■ **DATA**
+--

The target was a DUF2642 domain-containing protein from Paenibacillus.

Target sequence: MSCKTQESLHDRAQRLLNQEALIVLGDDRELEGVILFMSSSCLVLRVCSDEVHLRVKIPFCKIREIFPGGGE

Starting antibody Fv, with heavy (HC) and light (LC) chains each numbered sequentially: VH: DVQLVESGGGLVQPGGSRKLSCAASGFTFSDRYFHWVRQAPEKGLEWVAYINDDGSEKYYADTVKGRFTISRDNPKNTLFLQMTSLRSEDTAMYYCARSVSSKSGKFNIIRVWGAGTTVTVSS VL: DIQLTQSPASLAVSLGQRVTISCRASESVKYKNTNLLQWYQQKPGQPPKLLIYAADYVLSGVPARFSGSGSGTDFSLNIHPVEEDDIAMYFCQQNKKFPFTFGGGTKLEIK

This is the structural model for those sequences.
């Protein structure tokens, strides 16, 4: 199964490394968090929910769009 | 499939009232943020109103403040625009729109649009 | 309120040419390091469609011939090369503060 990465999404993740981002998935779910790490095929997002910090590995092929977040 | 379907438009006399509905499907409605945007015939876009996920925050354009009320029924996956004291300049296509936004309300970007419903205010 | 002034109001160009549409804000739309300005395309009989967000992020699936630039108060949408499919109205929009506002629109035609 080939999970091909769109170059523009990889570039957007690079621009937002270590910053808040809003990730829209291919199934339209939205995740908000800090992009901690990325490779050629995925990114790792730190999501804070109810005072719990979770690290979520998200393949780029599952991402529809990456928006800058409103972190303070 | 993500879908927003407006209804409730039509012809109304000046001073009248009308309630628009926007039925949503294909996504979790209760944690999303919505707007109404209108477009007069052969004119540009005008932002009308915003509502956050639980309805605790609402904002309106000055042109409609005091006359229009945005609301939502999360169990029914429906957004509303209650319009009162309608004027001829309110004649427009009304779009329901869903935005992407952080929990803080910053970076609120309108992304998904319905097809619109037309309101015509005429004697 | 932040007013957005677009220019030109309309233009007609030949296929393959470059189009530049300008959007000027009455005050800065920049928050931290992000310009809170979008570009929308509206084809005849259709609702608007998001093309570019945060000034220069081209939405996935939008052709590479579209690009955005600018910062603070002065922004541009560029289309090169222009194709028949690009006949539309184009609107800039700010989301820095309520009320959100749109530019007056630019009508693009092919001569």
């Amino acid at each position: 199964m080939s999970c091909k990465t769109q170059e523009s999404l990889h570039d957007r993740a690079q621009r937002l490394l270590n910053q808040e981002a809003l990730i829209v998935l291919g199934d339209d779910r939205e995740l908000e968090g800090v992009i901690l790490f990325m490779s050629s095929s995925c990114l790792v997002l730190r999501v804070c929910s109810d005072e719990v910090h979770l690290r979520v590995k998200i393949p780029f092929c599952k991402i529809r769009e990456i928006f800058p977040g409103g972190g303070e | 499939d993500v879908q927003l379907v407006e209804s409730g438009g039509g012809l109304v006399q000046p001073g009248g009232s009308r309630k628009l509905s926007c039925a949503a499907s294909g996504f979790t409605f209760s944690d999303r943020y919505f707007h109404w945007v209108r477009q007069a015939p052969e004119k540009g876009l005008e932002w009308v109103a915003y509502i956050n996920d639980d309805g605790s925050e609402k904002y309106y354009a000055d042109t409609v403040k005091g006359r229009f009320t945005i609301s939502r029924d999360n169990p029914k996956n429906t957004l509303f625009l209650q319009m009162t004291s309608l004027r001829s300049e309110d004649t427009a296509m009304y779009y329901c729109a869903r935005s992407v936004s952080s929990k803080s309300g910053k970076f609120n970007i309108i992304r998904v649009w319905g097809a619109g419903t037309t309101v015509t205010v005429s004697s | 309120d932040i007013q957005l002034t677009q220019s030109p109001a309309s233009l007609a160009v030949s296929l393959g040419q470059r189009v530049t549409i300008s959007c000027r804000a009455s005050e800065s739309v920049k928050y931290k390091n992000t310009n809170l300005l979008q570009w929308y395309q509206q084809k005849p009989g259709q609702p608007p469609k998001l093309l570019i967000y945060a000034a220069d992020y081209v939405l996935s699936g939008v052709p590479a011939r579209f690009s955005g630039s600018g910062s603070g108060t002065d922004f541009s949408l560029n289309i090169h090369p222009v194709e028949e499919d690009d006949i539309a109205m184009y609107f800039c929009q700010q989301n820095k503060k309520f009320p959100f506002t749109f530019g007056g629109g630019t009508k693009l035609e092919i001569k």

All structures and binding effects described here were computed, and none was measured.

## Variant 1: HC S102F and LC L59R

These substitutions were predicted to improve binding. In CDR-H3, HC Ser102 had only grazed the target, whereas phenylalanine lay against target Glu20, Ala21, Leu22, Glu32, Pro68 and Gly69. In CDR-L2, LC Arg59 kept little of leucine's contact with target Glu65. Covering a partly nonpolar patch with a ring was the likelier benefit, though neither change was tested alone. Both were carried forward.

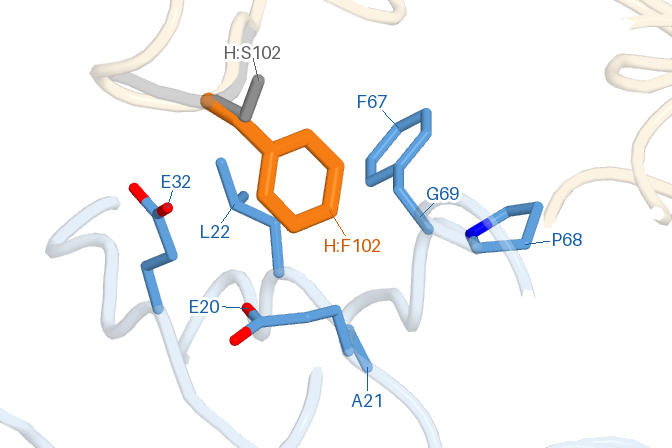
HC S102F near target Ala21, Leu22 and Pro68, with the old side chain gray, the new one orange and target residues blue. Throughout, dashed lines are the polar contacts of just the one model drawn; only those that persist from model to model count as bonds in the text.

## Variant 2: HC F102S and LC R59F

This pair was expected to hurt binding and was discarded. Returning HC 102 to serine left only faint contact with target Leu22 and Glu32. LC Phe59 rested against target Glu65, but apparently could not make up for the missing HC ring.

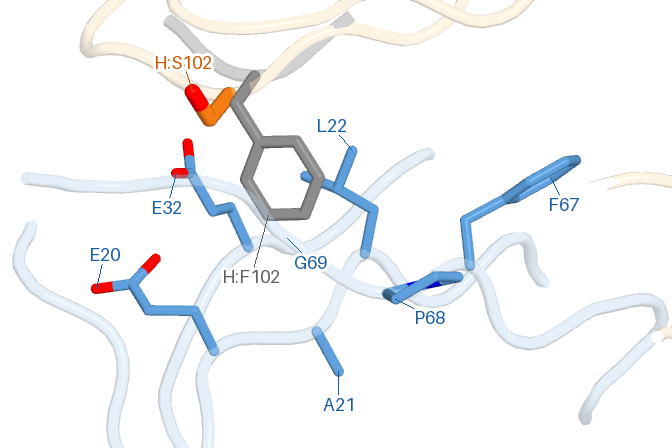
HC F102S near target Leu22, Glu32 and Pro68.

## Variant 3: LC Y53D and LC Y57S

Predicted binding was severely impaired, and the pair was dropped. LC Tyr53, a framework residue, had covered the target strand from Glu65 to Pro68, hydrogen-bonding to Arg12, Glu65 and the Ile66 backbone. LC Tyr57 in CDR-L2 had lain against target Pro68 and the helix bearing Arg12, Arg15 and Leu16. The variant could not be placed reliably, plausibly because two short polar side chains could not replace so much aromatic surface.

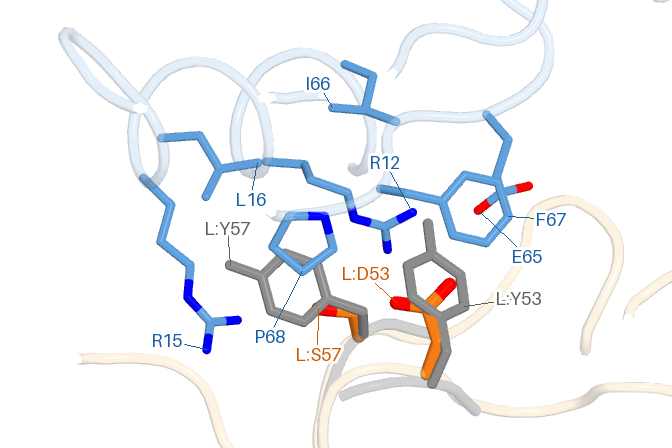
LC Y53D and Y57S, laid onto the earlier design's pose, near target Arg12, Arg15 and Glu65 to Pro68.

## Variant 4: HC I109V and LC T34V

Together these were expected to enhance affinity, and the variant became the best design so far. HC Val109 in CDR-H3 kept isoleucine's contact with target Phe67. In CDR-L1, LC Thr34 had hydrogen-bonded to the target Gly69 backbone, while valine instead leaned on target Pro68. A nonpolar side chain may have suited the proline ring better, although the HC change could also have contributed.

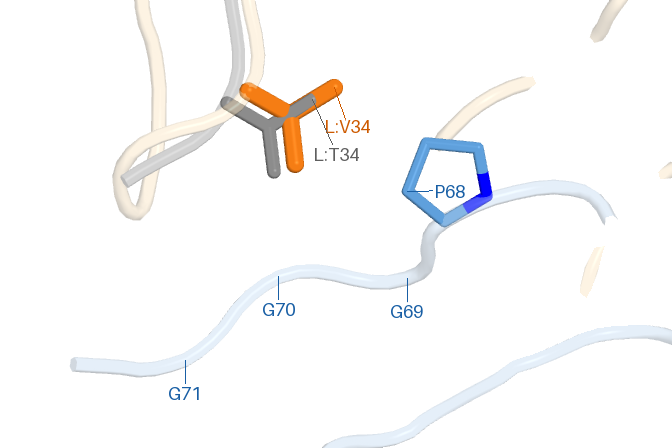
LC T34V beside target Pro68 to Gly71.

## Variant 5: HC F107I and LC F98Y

+--

■ **PROBLEM DETAILS**
Within the material, find all lines that hold the word "from" and show them.

■ **WRITTEN RESPONSE**
The target was a DUF2642 domain-containing protein from Paenibacillus.
HC S102F near target Ala21, Leu22 and Pro68, with the old side chain gray, the new one orange and target residues blue. Throughout, dashed lines are the polar contacts of just the one model drawn; only those that persist from model to model count as bonds in the text.
Predicted binding was severely impaired, and the pair was dropped. LC Tyr53, a framework residue, had covered the target strand from Glu65 to Pro68, hydrogen-bonding to Arg12, Glu65 and the Ile66 backbone. LC Tyr57 in CDR-L2 had lain against target Pro68 and the helix bearing Arg12, Arg15 and Leu16. The variant could not be placed reliably, plausibly because two short polar side chains could not replace so much aromatic surface.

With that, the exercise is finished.